La senadora Amy Klobuchar, demócrata, afirma: «A cualquiera en nuestro estado le cuesta entender esto». Reflexiona que la cultura política de Minnesota puede ayudar a explicar la situación. «Uno de los aspectos que tal vez sea único aquí es que, en nuestro caso, ciudadanos de a pie, incluida una joven en el caso de George Floyd, acudieron al lugar y empezaron a grabar en vídeo», asegura Klobuchar. «Y cuando les dijeron que se marcharan, continuaron grabando». Minneapolis está mostrando algo parecido a una respuesta inmunitaria frente a la actuación de ICE. Sindicatos, organizaciones sin ánimo de lucro, grupos religiosos y ciudadanos particulares se han unido en una densa red de apoyo a los migrantes, con o sin papeles, repartiendo comida, siguiendo los vehículos de ICE, increpando a los agentes e incluso avisando a los migrantes con silbatos cuando se acercan.

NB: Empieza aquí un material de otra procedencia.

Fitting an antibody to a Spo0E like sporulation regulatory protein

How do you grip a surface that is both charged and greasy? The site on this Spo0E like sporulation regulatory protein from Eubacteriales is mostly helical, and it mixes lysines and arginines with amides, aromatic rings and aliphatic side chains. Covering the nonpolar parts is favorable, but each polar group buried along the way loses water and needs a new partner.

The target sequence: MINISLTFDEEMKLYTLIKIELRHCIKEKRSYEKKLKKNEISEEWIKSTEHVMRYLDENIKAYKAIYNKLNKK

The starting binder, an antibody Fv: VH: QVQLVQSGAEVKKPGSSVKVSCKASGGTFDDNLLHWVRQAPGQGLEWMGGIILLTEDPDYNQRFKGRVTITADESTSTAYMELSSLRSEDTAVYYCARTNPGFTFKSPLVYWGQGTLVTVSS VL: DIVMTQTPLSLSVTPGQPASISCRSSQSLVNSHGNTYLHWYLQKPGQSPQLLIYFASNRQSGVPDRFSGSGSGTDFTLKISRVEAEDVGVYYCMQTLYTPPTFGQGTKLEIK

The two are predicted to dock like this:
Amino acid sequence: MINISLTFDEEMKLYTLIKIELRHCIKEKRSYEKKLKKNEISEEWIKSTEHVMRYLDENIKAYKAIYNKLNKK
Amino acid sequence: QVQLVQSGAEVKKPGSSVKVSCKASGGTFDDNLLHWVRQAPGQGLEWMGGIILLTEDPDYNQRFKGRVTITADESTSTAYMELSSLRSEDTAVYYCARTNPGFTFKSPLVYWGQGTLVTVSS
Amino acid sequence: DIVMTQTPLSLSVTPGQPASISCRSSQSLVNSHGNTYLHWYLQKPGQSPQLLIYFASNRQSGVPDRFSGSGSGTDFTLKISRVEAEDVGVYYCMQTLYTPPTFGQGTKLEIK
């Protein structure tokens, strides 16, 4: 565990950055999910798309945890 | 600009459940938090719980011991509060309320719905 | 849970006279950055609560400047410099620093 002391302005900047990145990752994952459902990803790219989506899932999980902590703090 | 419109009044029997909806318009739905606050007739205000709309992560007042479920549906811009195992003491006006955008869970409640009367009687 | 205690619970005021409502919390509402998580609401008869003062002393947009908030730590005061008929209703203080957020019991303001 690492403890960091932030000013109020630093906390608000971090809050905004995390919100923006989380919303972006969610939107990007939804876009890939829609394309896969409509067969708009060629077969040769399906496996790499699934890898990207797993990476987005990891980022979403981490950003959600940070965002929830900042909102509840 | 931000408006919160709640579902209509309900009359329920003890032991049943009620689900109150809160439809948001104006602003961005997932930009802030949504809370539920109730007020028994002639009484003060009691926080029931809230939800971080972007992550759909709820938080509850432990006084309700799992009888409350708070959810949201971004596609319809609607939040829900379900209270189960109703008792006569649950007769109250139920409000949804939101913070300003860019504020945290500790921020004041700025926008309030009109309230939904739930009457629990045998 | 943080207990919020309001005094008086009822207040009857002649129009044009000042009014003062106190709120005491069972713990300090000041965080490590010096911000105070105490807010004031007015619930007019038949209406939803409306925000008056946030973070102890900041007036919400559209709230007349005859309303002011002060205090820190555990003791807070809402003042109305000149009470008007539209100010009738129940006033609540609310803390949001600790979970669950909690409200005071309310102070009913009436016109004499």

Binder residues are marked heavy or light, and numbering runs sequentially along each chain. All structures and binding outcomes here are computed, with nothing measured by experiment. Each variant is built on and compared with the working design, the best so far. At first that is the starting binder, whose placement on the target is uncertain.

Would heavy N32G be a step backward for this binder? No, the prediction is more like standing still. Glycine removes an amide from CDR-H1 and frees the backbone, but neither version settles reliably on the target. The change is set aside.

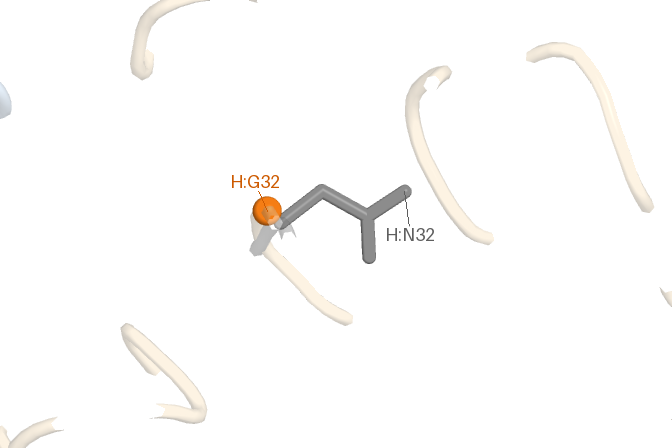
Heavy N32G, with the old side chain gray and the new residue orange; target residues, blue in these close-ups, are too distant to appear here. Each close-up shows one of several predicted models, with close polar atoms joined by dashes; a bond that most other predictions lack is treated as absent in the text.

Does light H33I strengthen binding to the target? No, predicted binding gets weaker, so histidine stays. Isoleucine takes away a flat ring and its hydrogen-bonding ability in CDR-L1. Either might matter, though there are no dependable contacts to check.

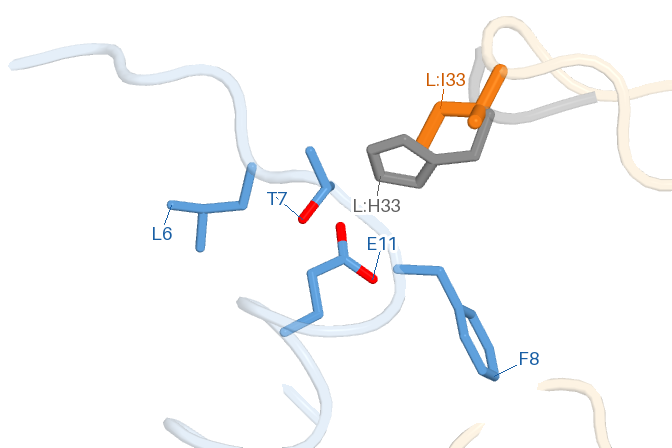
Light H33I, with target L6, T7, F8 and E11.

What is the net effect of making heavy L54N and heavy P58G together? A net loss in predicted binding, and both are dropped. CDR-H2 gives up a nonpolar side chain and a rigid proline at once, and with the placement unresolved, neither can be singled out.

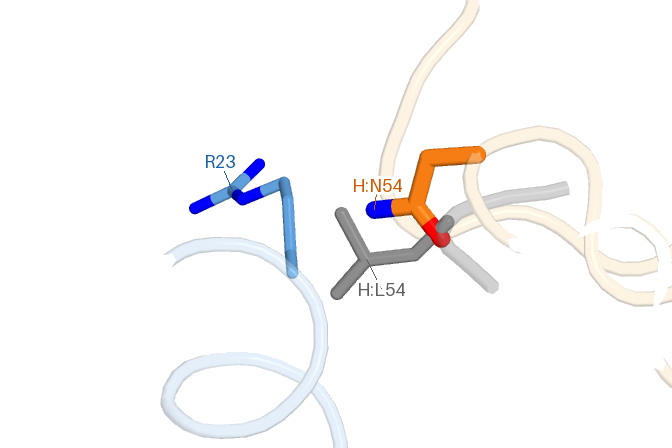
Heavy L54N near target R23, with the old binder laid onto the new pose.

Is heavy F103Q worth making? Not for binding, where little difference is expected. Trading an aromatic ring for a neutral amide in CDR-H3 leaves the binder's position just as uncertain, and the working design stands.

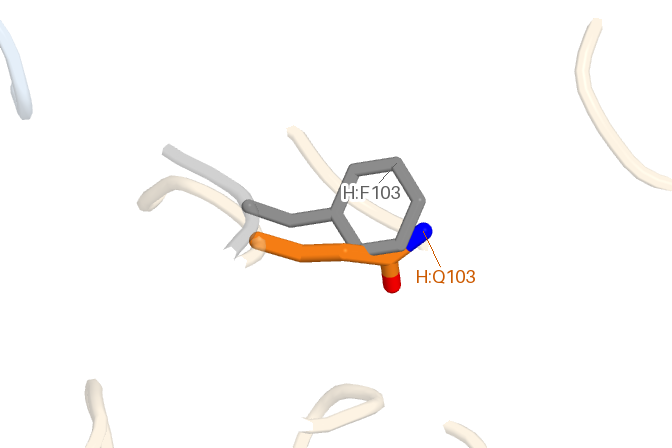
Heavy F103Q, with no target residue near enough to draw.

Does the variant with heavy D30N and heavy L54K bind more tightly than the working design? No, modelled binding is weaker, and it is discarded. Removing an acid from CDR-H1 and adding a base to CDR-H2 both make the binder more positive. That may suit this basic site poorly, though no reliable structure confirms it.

La política de solidaridad y resistencia de Minneapolis se nutre de al menos dos fuentes, una antigua y otra reciente. El partido Demócrata del estado se llama “Partido Demócrata-Campesino-Laborista” (Democratic–Farmer–Labor Party, DFL, por sus siglas en inglés) debido a sus raíces en el populismo agrario y obrero de principios del siglo XX. En una de esas ironías de la historia, fue una gran oleada de inmigrantes del tipo que Trump dice querer más —escandinavos— la que dio origen a esta política de izquierdas. Ahora el DFL se concentra en Minneapolis, ya que la “F” ha dejado de ser un grupo clave para los demócratas en Minnesota, y la “L” va perdiendo peso, a pesar de incondicionales como Lüneburg.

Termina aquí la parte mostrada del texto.